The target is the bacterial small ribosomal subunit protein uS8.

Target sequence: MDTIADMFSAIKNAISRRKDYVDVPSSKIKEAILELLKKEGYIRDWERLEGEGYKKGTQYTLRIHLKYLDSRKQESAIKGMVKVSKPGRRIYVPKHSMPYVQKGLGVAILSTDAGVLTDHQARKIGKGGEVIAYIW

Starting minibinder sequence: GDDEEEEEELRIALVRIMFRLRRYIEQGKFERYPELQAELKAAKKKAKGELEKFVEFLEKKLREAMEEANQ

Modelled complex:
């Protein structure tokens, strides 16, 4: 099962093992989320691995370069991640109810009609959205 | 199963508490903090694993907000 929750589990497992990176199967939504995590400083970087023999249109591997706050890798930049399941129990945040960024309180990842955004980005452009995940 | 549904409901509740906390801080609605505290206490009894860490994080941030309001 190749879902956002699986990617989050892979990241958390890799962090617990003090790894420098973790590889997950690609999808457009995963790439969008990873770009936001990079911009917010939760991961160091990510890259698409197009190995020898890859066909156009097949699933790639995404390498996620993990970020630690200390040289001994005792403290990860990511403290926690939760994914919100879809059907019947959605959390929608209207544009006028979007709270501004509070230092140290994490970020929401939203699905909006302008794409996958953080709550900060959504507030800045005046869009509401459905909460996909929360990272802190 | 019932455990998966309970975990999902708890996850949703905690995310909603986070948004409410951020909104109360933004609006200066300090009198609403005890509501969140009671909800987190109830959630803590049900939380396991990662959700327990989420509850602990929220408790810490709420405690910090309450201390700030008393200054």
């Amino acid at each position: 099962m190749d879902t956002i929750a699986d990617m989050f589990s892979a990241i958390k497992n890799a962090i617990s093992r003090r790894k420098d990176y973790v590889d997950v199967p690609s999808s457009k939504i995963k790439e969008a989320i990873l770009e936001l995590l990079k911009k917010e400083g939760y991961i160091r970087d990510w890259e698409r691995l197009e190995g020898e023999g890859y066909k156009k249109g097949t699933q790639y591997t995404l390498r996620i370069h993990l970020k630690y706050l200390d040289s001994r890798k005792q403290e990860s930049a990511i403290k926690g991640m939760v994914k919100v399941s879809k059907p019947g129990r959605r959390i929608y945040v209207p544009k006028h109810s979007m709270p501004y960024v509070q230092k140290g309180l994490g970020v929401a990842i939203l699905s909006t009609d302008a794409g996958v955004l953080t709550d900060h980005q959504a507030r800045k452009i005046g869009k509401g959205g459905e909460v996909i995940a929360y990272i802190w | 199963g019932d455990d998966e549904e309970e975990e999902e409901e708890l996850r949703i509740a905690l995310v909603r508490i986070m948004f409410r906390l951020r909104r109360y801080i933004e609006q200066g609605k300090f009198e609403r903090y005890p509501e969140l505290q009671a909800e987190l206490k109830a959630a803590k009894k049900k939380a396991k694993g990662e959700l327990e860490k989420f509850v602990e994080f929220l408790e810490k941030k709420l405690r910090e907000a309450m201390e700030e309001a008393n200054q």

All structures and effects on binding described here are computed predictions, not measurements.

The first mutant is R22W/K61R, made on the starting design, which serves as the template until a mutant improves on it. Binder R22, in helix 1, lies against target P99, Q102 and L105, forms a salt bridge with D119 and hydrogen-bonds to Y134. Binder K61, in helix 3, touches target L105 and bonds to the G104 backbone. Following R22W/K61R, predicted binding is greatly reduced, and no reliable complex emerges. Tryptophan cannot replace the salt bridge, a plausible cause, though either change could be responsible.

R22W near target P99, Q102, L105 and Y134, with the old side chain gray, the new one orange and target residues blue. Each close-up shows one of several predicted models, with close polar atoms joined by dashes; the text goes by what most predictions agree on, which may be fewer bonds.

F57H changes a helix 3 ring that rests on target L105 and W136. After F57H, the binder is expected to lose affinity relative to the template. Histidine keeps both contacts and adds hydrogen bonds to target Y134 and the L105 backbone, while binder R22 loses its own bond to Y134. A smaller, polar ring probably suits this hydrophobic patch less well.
....
WORK TO COMPLETE >> Your answer must be one number: how many lines of the entries hold the string "polar".

COMPLETED TASK >> 2